Dataset entries:
◇ ◇ ◇ ◇
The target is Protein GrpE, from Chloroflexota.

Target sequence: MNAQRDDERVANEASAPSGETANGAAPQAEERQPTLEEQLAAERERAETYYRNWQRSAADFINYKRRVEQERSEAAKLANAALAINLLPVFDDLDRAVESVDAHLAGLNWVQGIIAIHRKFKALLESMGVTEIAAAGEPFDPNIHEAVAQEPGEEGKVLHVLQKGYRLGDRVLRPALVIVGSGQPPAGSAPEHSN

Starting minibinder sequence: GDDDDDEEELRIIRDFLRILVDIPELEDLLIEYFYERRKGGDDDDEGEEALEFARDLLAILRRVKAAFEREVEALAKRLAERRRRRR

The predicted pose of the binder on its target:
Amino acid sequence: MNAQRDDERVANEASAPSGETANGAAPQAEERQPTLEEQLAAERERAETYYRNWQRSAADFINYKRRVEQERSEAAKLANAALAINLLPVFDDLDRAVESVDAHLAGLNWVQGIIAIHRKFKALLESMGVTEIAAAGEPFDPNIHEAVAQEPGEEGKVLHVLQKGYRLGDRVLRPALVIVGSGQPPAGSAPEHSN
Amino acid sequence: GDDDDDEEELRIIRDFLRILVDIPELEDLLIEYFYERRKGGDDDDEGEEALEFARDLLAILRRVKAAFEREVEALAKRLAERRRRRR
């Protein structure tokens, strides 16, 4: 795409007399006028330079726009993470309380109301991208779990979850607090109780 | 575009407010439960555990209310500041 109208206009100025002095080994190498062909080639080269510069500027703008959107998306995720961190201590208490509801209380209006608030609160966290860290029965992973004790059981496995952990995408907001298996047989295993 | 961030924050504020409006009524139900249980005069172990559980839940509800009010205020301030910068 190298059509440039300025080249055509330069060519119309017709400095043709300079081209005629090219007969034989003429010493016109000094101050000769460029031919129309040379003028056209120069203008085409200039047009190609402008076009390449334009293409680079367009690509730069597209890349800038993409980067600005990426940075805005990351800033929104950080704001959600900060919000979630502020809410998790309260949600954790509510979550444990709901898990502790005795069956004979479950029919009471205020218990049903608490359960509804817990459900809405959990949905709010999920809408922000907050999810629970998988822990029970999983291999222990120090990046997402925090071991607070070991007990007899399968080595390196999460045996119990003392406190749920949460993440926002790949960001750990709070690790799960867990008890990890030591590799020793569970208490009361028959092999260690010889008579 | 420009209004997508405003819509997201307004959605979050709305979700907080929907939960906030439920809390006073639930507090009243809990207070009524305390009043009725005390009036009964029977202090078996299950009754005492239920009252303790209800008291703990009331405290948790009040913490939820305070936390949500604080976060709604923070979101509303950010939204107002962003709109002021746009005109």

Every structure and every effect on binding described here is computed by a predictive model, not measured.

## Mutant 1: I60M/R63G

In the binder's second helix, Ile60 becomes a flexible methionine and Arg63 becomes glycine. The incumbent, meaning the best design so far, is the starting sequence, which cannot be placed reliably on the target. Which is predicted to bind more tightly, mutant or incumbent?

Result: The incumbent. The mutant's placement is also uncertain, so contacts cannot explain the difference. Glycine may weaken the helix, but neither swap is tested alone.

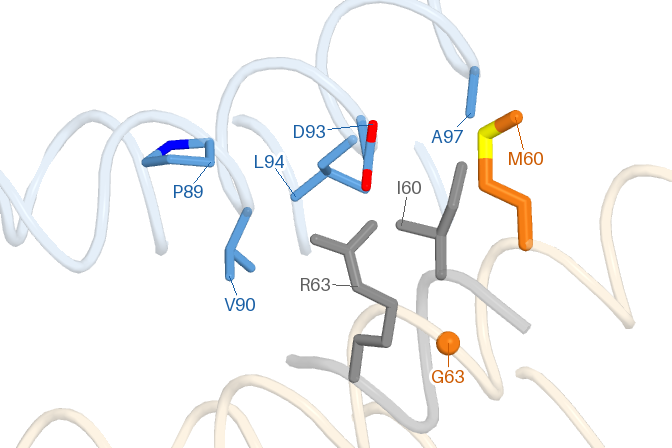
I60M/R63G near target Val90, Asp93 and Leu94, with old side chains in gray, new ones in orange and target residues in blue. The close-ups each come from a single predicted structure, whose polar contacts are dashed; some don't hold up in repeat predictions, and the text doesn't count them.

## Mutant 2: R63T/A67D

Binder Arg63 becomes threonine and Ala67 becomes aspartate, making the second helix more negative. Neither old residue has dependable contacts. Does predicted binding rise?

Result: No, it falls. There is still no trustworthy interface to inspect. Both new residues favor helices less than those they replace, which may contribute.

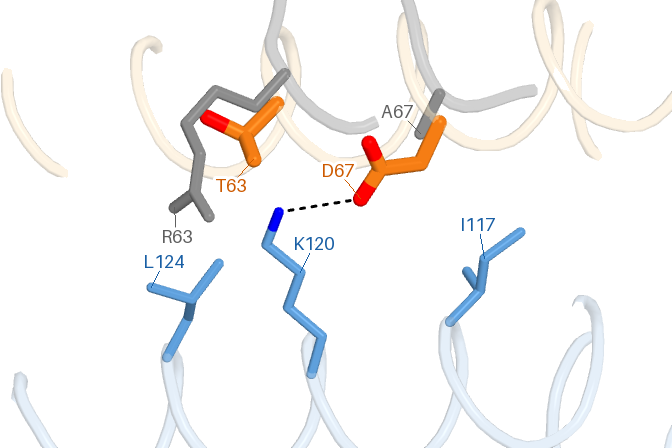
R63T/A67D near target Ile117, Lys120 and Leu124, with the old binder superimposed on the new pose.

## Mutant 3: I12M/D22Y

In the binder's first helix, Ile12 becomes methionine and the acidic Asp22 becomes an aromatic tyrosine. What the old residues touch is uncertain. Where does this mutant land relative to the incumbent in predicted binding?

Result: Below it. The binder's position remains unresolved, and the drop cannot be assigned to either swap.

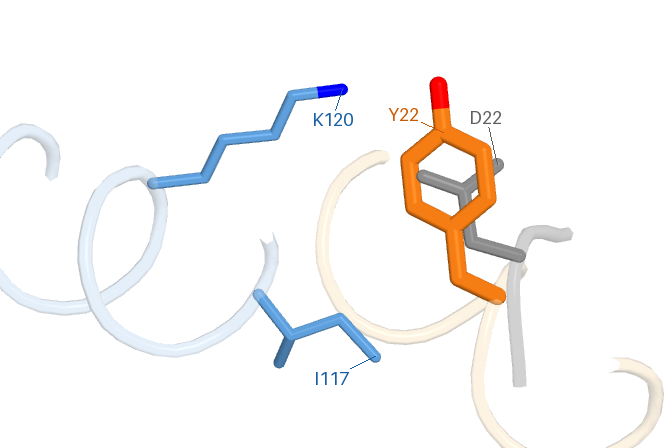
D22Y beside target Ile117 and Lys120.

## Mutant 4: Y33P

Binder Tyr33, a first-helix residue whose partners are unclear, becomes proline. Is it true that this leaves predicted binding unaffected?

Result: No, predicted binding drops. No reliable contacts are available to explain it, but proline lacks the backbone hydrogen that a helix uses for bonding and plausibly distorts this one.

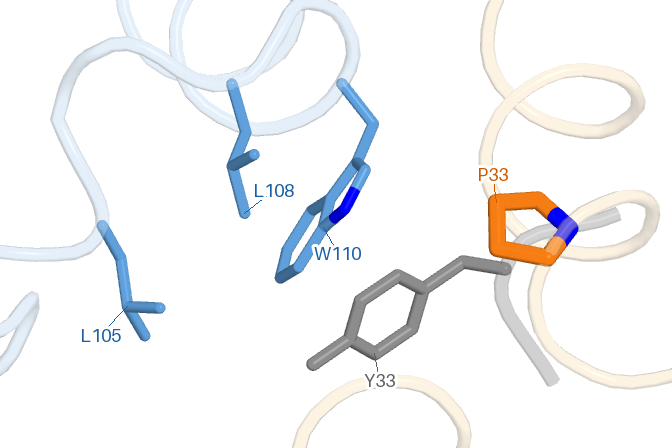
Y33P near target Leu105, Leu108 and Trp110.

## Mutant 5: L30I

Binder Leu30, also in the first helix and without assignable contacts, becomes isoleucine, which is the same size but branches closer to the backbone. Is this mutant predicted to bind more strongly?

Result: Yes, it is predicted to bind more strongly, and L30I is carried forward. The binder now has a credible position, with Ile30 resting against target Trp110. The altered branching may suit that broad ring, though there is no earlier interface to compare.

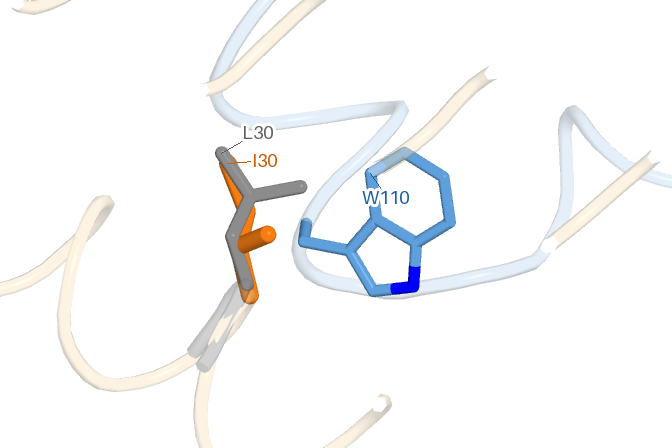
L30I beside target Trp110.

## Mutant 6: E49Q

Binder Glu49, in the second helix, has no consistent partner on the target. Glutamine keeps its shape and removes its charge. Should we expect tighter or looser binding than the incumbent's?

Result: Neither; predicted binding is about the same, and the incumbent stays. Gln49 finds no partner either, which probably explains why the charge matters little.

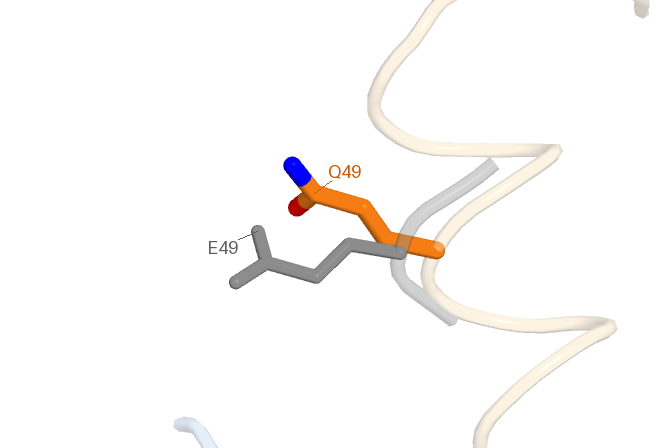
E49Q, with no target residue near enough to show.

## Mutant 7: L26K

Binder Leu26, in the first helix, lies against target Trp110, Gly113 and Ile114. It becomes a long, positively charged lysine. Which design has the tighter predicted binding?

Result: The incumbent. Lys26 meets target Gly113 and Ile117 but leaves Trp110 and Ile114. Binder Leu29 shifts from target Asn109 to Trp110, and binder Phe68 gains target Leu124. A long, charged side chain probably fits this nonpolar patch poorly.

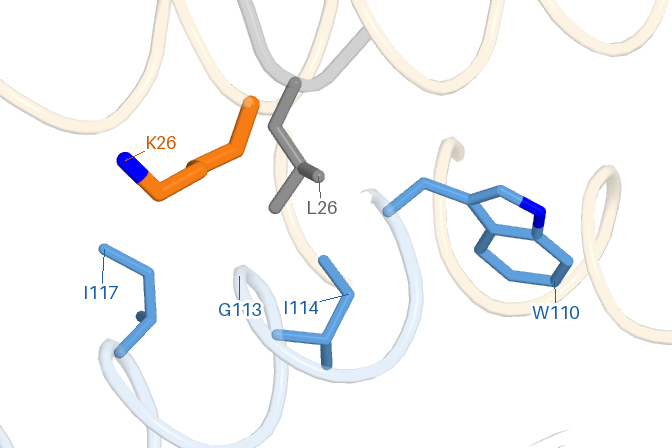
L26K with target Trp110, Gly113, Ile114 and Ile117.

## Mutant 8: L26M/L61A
◇ ◇ ◇ ◇
**Exercise description**: Taking the line with "## Mutant 4: Y33P" as the first and the line with "Binder Tyr33, a" as the last, retype that stretch of the data above exactly, with no other lines.

**Output**:
## Mutant 4: Y33P

Binder Tyr33, a first-helix residue whose partners are unclear, becomes proline. Is it true that this leaves predicted binding unaffected?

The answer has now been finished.